Search the entries below for "Binder S54, in". Give that line and all the lines after it again, exactly, through the last, without pictures.
──────
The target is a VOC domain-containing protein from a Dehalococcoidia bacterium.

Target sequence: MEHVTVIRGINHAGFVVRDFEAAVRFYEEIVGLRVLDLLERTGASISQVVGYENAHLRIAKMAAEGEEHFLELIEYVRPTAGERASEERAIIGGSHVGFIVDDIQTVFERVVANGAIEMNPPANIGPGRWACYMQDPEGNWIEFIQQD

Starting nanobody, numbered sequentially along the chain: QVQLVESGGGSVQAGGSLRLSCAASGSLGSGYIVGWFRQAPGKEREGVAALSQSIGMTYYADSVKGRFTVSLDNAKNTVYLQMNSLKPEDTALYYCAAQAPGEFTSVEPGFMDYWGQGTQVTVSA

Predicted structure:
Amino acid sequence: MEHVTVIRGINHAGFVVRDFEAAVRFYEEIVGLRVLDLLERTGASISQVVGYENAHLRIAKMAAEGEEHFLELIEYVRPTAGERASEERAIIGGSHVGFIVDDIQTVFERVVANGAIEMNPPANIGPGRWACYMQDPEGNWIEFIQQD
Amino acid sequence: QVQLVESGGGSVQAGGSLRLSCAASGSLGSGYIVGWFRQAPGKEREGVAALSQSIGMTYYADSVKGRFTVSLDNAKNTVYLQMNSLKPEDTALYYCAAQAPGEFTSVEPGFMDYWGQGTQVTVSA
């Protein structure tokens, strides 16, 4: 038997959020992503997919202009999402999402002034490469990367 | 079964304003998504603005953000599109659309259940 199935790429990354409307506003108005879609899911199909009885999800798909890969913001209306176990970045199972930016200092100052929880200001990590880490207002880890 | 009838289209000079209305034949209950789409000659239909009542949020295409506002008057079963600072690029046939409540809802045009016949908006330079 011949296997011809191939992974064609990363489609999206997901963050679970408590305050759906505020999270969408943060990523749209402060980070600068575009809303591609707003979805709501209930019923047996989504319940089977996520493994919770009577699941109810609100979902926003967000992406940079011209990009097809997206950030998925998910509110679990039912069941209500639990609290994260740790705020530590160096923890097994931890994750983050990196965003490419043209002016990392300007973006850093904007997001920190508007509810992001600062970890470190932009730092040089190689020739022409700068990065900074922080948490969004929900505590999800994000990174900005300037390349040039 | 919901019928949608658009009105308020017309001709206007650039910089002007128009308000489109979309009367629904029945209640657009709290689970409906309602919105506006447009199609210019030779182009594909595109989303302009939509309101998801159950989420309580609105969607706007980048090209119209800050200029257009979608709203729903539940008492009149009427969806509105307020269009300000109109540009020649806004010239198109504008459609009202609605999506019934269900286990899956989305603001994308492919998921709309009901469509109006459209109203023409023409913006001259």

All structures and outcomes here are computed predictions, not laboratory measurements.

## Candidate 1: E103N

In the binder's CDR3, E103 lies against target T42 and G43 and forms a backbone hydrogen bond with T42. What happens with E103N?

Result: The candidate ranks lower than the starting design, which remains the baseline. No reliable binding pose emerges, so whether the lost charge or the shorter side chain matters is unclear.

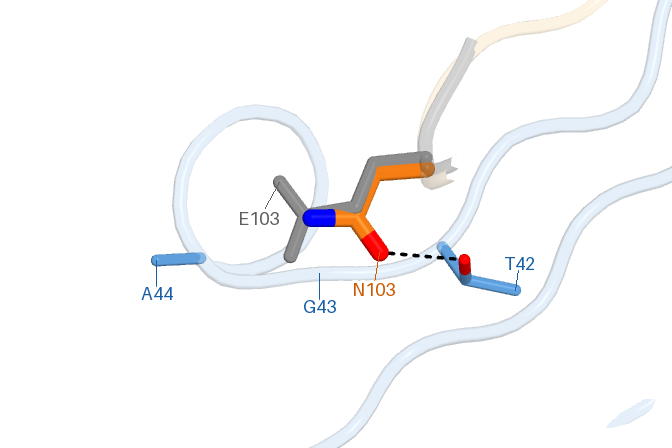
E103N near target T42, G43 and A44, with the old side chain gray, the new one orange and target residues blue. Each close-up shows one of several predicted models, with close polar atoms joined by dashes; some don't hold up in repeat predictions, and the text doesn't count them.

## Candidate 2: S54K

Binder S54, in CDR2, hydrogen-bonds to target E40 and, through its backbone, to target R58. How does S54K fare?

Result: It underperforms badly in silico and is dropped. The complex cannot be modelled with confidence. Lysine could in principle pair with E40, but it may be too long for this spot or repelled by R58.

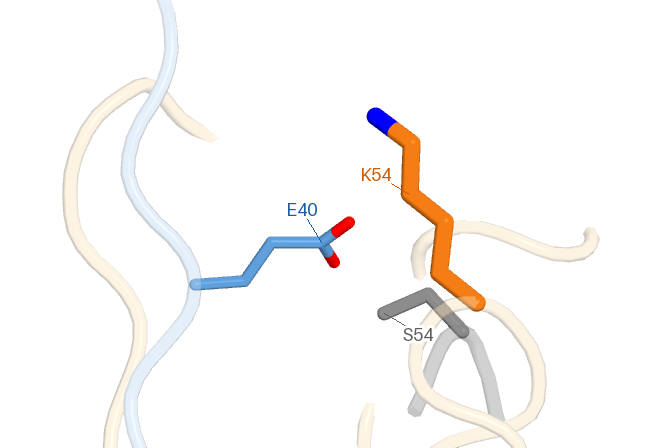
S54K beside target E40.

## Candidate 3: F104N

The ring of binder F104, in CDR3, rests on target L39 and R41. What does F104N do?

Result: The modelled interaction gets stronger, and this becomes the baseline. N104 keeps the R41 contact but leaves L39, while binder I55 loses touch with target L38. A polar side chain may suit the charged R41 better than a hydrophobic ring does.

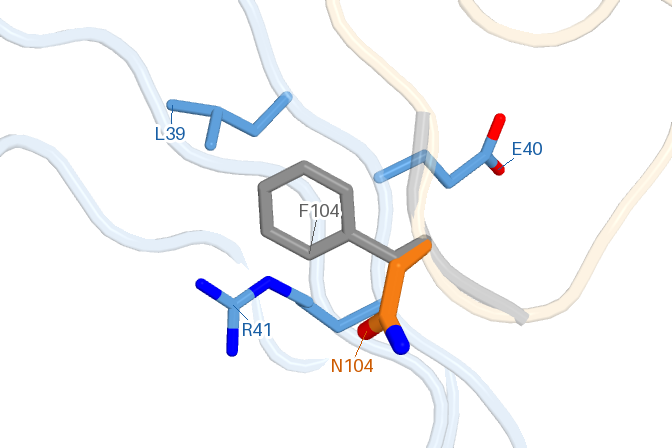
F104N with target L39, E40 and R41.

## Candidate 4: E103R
──────
Task output –
Binder S54, in CDR2, hydrogen-bonds to target E40 and, through its backbone, to target R58. How does S54K fare?

Result: It underperforms badly in silico and is dropped. The complex cannot be modelled with confidence. Lysine could in principle pair with E40, but it may be too long for this spot or repelled by R58.

S54K beside target E40.

## Candidate 3: F104N

The ring of binder F104, in CDR3, rests on target L39 and R41. What does F104N do?

Result: The modelled interaction gets stronger, and this becomes the baseline. N104 keeps the R41 contact but leaves L39, while binder I55 loses touch with target L38. A polar side chain may suit the charged R41 better than a hydrophobic ring does.

F104N with target L39, E40 and R41.

## Candidate 4: E103R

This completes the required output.